# EXERCISE:
Every line below that carries the word "sequences" needs to be copied.

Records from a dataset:

=-=-=

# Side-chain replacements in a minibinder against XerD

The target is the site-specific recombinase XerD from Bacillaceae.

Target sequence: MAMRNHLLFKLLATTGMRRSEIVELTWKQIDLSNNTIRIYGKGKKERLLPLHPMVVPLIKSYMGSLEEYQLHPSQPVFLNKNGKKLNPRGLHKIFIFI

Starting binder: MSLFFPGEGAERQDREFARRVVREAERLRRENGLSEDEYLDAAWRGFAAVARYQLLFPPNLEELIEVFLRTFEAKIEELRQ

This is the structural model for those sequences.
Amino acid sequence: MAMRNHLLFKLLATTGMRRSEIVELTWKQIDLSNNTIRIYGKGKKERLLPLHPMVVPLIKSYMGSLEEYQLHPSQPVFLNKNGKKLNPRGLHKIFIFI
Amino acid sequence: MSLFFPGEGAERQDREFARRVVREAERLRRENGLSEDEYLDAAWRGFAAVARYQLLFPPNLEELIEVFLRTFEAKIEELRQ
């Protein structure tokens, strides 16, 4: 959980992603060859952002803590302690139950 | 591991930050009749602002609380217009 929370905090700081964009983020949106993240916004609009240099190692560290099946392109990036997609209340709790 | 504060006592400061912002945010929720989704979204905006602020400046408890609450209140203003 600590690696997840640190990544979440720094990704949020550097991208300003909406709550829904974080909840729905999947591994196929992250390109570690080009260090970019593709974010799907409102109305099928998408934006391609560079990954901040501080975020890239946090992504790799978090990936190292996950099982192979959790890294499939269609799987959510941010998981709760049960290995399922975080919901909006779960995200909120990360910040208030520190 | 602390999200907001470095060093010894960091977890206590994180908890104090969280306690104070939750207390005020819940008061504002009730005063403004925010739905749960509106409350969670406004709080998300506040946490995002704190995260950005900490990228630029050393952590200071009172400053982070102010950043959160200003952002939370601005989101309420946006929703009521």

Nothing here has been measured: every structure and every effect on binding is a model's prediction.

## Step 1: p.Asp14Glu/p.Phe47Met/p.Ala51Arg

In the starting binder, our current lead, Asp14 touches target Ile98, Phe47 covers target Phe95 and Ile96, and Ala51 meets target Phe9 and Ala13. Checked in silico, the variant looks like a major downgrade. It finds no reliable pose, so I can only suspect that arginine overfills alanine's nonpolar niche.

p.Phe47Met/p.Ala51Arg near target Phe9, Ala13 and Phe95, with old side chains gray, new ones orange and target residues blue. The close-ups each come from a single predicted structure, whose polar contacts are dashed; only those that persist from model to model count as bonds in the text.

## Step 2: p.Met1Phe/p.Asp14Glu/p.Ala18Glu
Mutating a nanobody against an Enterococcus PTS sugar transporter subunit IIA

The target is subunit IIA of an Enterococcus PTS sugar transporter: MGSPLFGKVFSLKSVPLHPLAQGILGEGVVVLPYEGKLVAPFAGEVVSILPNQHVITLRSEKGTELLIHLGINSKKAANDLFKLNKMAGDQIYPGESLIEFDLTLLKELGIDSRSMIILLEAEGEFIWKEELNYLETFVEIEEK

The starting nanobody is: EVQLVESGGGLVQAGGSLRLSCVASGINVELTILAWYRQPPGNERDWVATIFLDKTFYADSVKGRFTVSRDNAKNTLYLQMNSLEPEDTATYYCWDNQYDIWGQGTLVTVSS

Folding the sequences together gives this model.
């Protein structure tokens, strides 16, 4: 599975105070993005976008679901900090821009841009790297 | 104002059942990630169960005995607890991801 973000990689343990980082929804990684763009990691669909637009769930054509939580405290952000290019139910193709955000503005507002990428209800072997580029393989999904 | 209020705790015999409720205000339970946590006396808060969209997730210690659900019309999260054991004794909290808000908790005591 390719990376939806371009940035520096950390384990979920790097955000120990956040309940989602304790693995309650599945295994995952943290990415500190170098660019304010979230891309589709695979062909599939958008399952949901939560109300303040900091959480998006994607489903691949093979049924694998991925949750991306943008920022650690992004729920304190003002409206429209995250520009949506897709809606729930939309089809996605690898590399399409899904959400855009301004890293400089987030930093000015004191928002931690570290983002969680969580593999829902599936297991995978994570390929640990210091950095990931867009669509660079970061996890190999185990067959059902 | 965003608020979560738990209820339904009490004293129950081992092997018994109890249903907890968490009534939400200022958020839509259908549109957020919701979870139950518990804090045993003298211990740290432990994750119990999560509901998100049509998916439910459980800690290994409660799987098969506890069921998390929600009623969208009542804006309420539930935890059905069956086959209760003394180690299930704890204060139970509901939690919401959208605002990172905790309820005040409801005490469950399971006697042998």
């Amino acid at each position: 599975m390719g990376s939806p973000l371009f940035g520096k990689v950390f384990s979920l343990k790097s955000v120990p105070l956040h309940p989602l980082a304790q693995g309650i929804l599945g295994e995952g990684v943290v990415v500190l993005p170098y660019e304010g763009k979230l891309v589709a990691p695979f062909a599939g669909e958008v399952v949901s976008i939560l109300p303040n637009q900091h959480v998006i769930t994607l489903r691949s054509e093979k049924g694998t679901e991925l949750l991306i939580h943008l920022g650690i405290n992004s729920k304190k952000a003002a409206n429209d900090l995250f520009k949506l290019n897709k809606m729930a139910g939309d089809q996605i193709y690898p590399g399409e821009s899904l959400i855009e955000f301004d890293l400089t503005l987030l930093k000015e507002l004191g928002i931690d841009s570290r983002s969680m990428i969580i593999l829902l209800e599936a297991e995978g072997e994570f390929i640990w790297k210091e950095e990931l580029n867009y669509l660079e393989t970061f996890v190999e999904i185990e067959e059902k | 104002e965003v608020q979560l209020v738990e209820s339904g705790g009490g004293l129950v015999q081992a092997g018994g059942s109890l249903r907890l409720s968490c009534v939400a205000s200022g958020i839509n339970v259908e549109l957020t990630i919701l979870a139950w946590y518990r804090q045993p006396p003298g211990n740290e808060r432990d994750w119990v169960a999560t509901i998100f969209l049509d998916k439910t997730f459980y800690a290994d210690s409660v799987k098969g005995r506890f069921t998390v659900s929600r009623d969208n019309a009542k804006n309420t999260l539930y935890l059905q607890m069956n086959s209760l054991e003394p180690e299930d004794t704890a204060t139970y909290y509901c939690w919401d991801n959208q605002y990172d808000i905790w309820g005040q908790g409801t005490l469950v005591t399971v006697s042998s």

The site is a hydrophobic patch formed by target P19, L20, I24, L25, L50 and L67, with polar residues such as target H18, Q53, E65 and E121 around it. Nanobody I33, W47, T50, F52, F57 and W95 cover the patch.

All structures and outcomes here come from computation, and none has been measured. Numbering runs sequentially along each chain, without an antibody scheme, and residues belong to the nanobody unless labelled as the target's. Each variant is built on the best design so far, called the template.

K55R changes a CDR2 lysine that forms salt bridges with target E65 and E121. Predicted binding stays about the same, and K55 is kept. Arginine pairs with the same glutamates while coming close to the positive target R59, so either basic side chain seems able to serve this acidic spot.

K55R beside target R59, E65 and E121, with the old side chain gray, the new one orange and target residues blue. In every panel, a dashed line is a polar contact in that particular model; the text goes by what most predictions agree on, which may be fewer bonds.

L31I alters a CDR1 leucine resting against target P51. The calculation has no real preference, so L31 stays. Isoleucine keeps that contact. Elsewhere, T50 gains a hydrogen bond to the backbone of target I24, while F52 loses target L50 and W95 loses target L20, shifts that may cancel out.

=-=-=

# SOLVED PROBLEM:
This is the structural model for those sequences.
Folding the sequences together gives this model.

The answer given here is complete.